** Opening DATA FOR PROCESSING block **

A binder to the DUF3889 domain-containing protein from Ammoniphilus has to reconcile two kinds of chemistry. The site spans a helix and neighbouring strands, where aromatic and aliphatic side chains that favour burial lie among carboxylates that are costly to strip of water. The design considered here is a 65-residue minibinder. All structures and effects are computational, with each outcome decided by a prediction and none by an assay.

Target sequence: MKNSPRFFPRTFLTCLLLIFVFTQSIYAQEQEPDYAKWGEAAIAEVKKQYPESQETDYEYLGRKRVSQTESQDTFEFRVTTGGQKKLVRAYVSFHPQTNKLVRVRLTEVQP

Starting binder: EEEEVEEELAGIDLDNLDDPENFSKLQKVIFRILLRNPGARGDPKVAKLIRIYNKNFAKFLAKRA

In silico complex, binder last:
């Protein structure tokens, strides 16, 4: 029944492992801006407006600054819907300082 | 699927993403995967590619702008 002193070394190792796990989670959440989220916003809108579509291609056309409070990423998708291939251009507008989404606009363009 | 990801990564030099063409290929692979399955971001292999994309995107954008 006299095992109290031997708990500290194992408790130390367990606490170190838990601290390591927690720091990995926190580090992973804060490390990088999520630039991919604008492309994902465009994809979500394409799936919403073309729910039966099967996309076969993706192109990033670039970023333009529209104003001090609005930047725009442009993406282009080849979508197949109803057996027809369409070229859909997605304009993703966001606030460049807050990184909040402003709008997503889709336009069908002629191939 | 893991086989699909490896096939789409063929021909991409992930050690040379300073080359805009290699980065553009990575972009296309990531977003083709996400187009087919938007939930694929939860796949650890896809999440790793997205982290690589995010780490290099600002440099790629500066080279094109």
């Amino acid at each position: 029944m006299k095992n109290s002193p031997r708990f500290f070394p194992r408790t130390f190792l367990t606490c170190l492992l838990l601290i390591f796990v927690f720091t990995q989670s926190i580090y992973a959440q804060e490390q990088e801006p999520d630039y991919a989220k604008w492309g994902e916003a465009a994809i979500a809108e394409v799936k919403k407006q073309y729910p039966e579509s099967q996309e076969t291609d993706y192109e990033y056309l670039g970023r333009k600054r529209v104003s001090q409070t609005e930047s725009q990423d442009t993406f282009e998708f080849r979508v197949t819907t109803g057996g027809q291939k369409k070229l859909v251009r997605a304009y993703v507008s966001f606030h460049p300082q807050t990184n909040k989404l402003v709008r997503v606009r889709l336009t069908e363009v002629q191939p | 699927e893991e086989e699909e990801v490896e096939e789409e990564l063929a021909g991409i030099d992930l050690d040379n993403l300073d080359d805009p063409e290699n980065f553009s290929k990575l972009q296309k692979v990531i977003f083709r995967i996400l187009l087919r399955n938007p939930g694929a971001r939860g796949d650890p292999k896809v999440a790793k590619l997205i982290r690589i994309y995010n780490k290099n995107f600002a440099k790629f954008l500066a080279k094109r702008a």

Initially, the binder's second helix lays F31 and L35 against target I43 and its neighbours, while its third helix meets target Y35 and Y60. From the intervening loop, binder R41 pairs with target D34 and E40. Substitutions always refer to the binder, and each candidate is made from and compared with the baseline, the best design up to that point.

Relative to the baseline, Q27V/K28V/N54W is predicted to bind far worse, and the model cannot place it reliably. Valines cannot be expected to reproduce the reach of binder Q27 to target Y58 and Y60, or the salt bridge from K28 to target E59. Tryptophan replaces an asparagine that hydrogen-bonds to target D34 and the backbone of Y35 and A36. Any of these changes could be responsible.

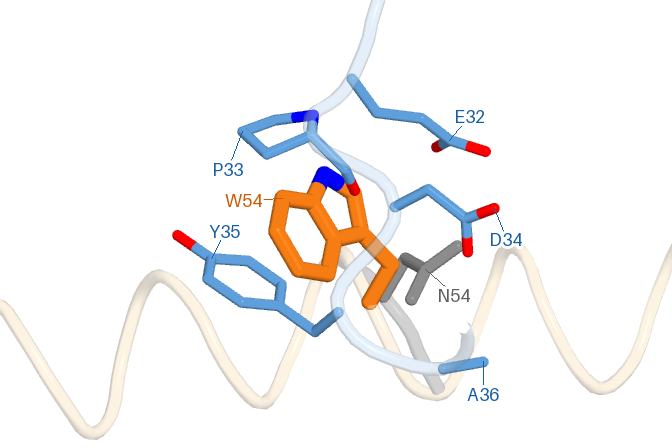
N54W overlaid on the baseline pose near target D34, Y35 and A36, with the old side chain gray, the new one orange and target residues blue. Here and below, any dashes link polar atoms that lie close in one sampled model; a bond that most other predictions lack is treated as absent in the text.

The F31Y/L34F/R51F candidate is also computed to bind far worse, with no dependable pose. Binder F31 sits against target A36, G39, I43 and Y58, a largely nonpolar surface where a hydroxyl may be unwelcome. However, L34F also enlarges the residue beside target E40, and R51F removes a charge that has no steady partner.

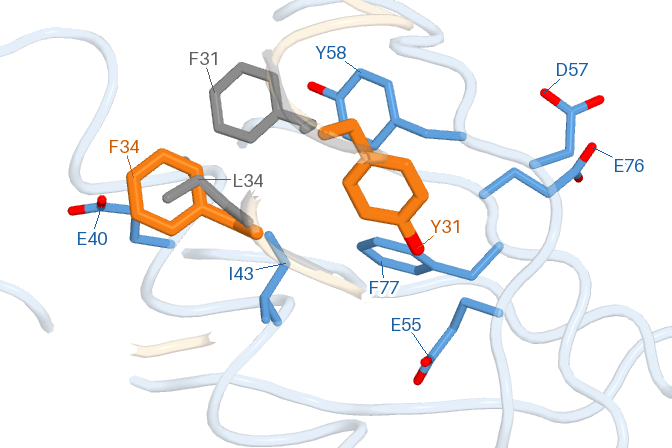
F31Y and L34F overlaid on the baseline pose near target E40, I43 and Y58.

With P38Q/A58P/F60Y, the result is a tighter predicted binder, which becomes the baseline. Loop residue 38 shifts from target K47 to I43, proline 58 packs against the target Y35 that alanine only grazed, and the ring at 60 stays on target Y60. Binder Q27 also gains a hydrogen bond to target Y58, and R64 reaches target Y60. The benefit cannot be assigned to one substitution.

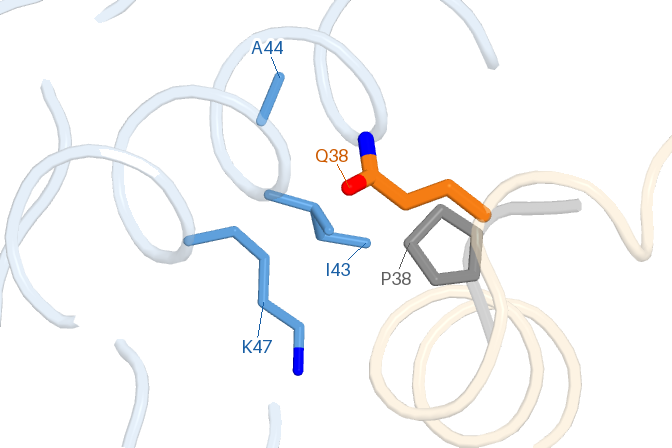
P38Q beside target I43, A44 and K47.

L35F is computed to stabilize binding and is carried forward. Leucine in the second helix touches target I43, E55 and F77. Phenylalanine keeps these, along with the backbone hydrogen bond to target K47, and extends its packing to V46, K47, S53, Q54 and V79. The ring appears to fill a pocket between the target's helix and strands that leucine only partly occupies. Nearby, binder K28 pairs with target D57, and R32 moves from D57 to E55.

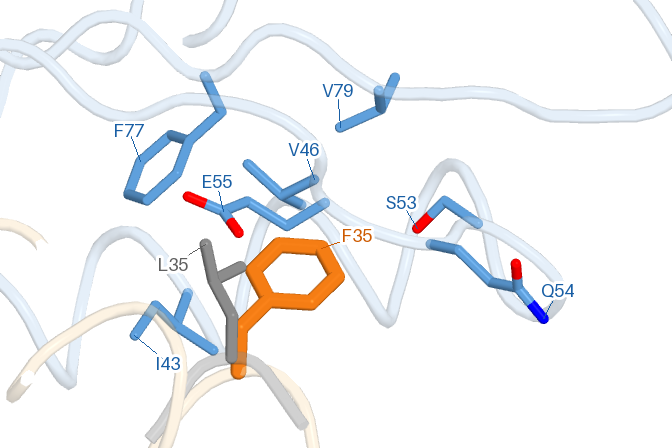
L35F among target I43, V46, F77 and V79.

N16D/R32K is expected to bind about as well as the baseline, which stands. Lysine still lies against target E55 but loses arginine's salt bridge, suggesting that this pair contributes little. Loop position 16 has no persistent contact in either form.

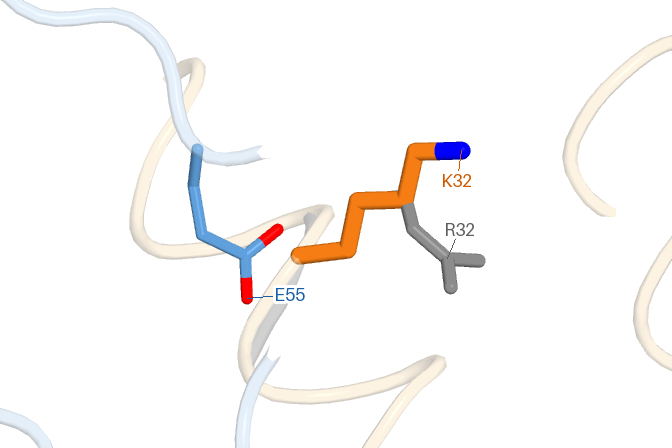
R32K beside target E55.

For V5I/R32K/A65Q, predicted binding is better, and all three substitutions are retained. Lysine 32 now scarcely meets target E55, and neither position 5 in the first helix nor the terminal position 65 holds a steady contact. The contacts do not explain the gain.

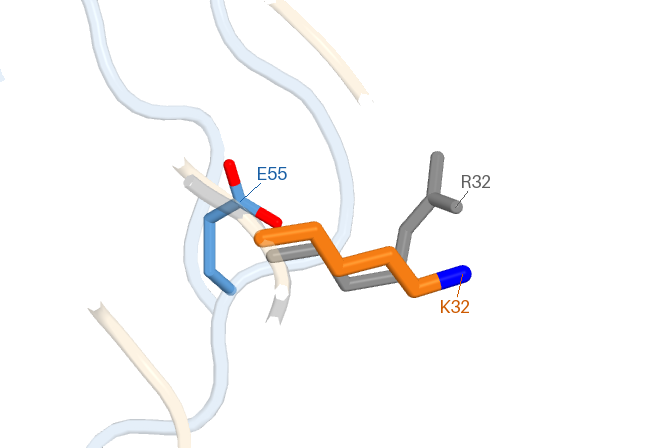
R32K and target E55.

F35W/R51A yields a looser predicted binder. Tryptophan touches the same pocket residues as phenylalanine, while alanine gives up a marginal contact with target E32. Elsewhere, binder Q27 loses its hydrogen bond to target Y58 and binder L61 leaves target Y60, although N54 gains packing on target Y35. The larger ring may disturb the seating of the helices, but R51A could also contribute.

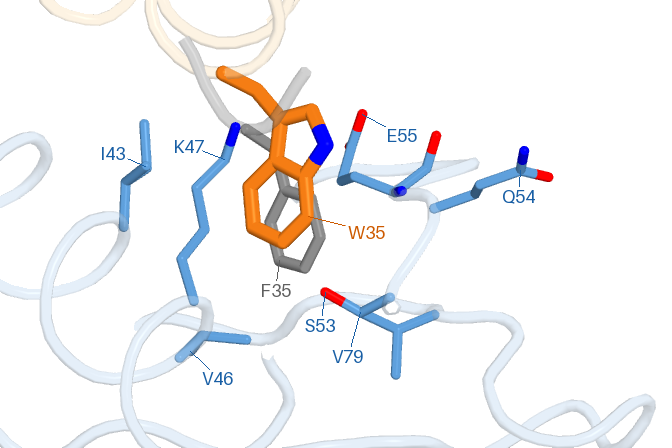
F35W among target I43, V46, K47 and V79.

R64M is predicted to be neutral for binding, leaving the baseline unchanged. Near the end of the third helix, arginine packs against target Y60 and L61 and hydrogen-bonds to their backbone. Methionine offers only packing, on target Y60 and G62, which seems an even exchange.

** Closing DATA FOR PROCESSING block **

Give back the exact lines above, running from the one that has "N16D/R32K is expected" through the one that has "R32K and target E55.", with nothing added and no pictures.

N16D/R32K is expected to bind about as well as the baseline, which stands. Lysine still lies against target E55 but loses arginine's salt bridge, suggesting that this pair contributes little. Loop position 16 has no persistent contact in either form.

R32K beside target E55.

For V5I/R32K/A65Q, predicted binding is better, and all three substitutions are retained. Lysine 32 now scarcely meets target E55, and neither position 5 in the first helix nor the terminal position 65 holds a steady contact. The contacts do not explain the gain.

R32K and target E55.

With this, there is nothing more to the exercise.